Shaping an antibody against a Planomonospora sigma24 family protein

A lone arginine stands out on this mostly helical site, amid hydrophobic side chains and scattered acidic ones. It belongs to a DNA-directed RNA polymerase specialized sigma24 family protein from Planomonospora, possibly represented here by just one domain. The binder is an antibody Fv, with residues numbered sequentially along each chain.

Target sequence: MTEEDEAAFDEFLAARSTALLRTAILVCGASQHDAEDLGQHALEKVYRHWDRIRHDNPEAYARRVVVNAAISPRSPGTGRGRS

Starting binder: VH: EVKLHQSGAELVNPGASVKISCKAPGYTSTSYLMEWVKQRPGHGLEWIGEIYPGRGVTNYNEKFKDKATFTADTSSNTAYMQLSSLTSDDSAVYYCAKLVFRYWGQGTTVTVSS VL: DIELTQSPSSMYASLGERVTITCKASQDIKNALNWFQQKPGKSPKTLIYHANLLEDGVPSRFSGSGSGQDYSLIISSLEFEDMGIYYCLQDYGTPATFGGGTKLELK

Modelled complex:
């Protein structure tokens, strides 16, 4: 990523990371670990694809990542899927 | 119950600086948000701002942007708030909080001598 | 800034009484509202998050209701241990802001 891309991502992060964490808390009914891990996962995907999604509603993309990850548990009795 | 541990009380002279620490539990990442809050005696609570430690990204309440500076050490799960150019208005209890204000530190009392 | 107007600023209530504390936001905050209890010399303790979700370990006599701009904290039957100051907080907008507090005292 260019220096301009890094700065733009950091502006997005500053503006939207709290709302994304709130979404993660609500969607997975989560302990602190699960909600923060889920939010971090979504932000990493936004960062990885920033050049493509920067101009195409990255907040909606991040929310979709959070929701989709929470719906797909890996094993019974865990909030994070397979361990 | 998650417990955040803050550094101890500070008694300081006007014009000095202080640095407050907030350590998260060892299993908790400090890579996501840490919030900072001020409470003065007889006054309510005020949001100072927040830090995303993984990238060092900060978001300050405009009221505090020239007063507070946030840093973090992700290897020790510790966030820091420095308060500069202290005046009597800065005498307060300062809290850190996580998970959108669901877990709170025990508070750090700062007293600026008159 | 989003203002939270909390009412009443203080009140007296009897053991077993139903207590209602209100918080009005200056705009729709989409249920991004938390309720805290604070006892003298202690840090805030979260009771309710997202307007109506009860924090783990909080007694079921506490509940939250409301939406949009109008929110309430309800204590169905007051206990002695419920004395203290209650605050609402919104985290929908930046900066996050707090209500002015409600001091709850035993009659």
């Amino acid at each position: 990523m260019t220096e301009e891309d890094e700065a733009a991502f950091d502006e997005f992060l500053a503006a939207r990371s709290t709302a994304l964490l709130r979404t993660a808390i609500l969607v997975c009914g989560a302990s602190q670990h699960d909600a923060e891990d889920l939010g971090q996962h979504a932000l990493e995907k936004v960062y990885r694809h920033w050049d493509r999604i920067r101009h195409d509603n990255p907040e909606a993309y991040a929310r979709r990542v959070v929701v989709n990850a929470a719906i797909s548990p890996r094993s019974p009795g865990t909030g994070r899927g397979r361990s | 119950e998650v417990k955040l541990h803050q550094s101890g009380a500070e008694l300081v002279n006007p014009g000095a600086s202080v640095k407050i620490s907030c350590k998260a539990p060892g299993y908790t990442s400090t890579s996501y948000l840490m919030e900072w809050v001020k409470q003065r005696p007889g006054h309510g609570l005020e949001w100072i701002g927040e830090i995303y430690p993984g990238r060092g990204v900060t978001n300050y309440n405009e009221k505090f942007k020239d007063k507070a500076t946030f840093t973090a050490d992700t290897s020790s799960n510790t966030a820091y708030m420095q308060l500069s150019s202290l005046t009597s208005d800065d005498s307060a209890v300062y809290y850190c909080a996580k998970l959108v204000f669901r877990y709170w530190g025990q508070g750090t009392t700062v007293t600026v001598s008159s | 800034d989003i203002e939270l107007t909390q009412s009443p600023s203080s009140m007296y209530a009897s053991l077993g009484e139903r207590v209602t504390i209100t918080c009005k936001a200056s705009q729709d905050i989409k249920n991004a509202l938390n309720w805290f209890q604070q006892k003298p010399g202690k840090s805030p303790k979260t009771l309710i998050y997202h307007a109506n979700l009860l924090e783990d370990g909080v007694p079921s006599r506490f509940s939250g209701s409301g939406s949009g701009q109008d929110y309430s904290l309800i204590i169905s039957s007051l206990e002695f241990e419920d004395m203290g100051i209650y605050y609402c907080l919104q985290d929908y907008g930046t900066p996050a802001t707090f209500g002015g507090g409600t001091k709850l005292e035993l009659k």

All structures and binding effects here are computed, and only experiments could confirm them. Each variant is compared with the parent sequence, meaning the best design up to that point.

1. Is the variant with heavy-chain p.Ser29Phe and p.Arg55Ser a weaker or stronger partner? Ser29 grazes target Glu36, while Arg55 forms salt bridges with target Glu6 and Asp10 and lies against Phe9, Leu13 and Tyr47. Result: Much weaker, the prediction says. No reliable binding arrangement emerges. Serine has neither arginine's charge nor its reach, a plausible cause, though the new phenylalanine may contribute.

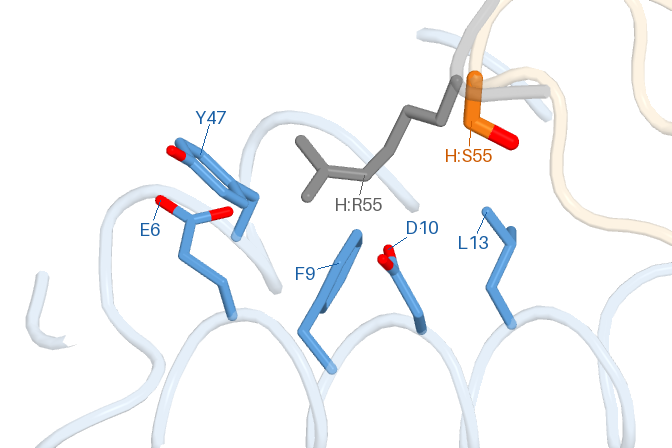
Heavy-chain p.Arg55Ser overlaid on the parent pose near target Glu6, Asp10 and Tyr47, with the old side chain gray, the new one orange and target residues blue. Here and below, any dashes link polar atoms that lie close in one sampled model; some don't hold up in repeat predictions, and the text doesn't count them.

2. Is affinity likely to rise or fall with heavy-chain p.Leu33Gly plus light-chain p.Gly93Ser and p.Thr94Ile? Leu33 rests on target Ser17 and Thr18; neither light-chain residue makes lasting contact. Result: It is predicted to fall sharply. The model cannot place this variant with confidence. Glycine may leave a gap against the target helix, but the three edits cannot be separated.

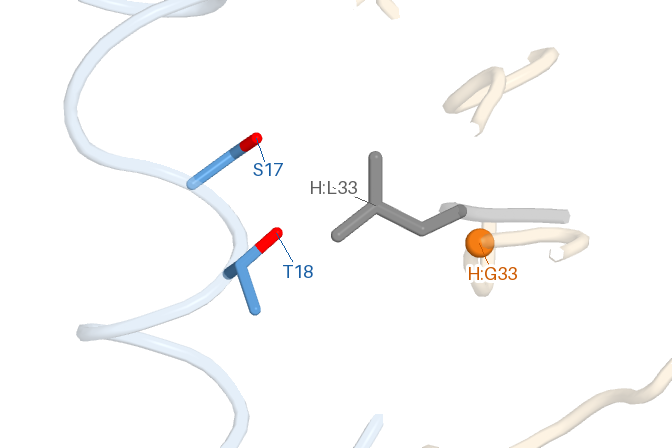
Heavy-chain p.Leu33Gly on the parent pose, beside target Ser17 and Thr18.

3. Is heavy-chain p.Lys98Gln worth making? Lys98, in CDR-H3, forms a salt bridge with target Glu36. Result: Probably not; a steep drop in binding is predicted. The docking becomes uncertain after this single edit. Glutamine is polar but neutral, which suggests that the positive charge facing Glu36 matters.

Work request> Report, from the entries above, each line where "sequence" is found.

Task response>
Target sequence: MTEEDEAAFDEFLAARSTALLRTAILVCGASQHDAEDLGQHALEKVYRHWDRIRHDNPEAYARRVVVNAAISPRSPGTGRGRS
All structures and binding effects here are computed, and only experiments could confirm them. Each variant is compared with the parent sequence, meaning the best design up to that point.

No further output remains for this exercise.